## Data listing

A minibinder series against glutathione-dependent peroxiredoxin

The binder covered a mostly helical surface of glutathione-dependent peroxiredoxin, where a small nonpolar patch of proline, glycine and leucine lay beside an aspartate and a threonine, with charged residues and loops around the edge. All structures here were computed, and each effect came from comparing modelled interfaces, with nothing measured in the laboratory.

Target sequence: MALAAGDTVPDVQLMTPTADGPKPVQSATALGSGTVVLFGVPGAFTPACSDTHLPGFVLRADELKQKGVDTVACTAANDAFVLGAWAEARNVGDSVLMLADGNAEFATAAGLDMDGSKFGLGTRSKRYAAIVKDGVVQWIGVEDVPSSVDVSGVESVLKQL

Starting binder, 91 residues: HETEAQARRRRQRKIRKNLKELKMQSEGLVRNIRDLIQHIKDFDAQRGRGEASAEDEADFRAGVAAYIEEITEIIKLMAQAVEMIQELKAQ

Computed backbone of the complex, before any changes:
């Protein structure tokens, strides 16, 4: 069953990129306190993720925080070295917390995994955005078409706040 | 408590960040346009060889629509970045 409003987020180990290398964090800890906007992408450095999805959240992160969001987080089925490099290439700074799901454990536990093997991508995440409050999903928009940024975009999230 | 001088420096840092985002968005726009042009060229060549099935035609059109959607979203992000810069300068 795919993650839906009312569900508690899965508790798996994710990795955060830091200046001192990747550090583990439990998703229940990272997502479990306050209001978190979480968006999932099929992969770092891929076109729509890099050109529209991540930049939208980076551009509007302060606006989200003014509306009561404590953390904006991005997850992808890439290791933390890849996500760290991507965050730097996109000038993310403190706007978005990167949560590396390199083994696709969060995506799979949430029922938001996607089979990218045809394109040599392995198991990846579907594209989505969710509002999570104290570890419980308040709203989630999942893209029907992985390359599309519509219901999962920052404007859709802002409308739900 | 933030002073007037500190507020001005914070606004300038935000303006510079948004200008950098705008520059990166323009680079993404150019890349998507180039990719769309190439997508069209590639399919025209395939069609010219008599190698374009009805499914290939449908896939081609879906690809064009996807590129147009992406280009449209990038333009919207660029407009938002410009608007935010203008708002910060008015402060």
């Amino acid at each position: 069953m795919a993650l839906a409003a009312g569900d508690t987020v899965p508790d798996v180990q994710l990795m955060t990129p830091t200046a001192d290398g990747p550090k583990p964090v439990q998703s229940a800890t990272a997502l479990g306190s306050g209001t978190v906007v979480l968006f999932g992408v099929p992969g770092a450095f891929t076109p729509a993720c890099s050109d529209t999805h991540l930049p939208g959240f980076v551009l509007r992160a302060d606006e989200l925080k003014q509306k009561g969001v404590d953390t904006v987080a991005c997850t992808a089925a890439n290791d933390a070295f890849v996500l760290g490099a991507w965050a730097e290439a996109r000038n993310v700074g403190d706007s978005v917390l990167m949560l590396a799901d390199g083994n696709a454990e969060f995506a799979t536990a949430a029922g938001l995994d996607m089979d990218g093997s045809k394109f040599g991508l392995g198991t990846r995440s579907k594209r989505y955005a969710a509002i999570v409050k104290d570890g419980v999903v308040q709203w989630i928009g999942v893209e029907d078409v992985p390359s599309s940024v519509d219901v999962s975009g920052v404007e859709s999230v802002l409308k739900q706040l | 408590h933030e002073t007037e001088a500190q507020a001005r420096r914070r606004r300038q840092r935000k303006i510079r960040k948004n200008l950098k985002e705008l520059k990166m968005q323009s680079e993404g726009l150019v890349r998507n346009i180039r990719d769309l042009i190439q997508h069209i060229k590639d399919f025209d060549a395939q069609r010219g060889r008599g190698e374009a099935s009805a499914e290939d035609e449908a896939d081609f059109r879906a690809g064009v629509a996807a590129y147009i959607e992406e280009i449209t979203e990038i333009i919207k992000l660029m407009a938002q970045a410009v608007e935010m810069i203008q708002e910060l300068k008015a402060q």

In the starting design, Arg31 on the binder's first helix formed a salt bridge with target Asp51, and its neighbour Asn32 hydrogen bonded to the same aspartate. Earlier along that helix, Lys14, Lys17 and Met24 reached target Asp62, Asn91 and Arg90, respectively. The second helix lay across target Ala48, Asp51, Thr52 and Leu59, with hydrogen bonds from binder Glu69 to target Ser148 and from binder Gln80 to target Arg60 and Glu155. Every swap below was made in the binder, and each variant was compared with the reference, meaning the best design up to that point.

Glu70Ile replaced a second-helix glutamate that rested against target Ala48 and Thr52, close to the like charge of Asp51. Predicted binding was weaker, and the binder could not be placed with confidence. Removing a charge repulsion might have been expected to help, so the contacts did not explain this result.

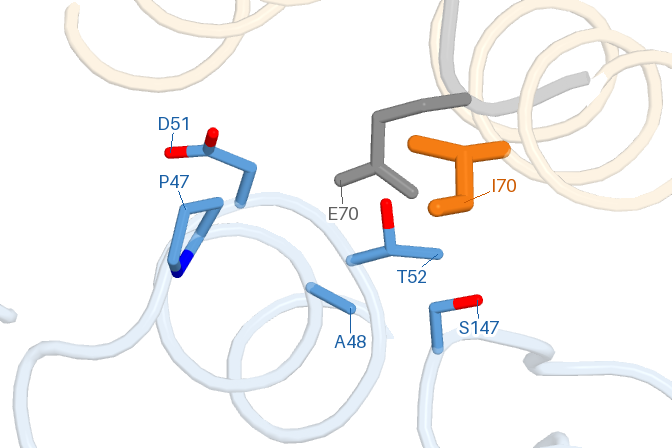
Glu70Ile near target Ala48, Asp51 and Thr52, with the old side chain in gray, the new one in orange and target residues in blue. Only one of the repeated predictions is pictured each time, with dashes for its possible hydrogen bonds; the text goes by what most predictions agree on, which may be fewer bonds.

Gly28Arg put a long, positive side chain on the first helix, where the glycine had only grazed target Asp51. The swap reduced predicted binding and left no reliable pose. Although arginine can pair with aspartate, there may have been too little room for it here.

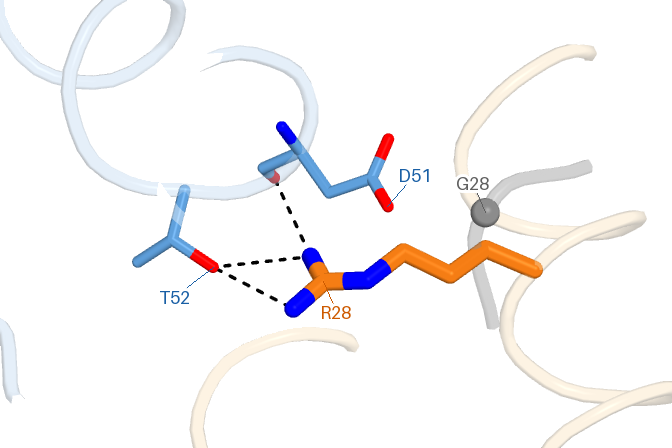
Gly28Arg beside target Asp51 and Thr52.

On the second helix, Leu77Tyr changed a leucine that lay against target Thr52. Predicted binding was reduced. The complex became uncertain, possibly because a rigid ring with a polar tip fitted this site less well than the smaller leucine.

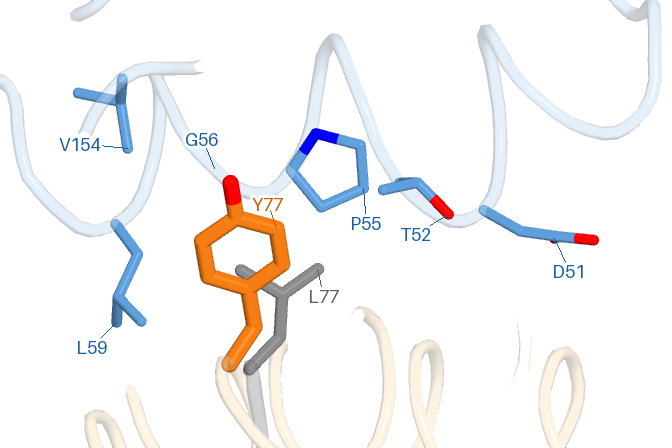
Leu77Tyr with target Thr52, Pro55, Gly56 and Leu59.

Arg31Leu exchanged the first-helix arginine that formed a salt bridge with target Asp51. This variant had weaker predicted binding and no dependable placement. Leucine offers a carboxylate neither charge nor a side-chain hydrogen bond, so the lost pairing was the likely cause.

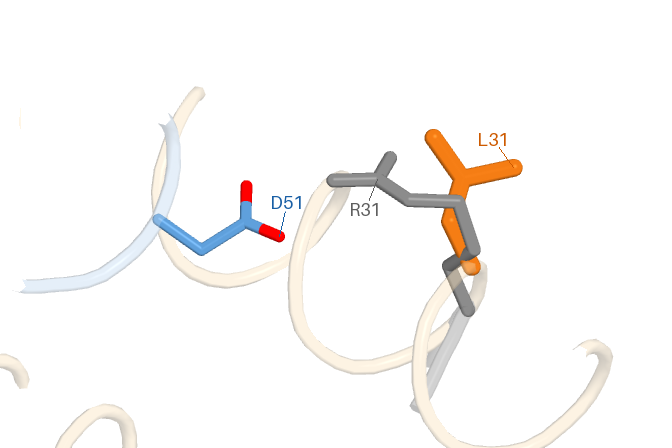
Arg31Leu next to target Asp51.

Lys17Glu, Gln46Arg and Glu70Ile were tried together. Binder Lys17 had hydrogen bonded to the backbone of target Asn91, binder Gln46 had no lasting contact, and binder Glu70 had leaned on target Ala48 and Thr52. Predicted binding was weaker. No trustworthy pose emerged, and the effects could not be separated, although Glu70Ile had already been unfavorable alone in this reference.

## Action item
Both boundary lines included, write out word for word only the lines above from the one containing "In the starting" to the one containing "Leu77Tyr with target", leaving out any pictures.

## Finished exercise
In the starting design, Arg31 on the binder's first helix formed a salt bridge with target Asp51, and its neighbour Asn32 hydrogen bonded to the same aspartate. Earlier along that helix, Lys14, Lys17 and Met24 reached target Asp62, Asn91 and Arg90, respectively. The second helix lay across target Ala48, Asp51, Thr52 and Leu59, with hydrogen bonds from binder Glu69 to target Ser148 and from binder Gln80 to target Arg60 and Glu155. Every swap below was made in the binder, and each variant was compared with the reference, meaning the best design up to that point.

Glu70Ile replaced a second-helix glutamate that rested against target Ala48 and Thr52, close to the like charge of Asp51. Predicted binding was weaker, and the binder could not be placed with confidence. Removing a charge repulsion might have been expected to help, so the contacts did not explain this result.

Glu70Ile near target Ala48, Asp51 and Thr52, with the old side chain in gray, the new one in orange and target residues in blue. Only one of the repeated predictions is pictured each time, with dashes for its possible hydrogen bonds; the text goes by what most predictions agree on, which may be fewer bonds.

Gly28Arg put a long, positive side chain on the first helix, where the glycine had only grazed target Asp51. The swap reduced predicted binding and left no reliable pose. Although arginine can pair with aspartate, there may have been too little room for it here.

Gly28Arg beside target Asp51 and Thr52.

On the second helix, Leu77Tyr changed a leucine that lay against target Thr52. Predicted binding was reduced. The complex became uncertain, possibly because a rigid ring with a polar tip fitted this site less well than the smaller leucine.

Leu77Tyr with target Thr52, Pro55, Gly56 and Leu59.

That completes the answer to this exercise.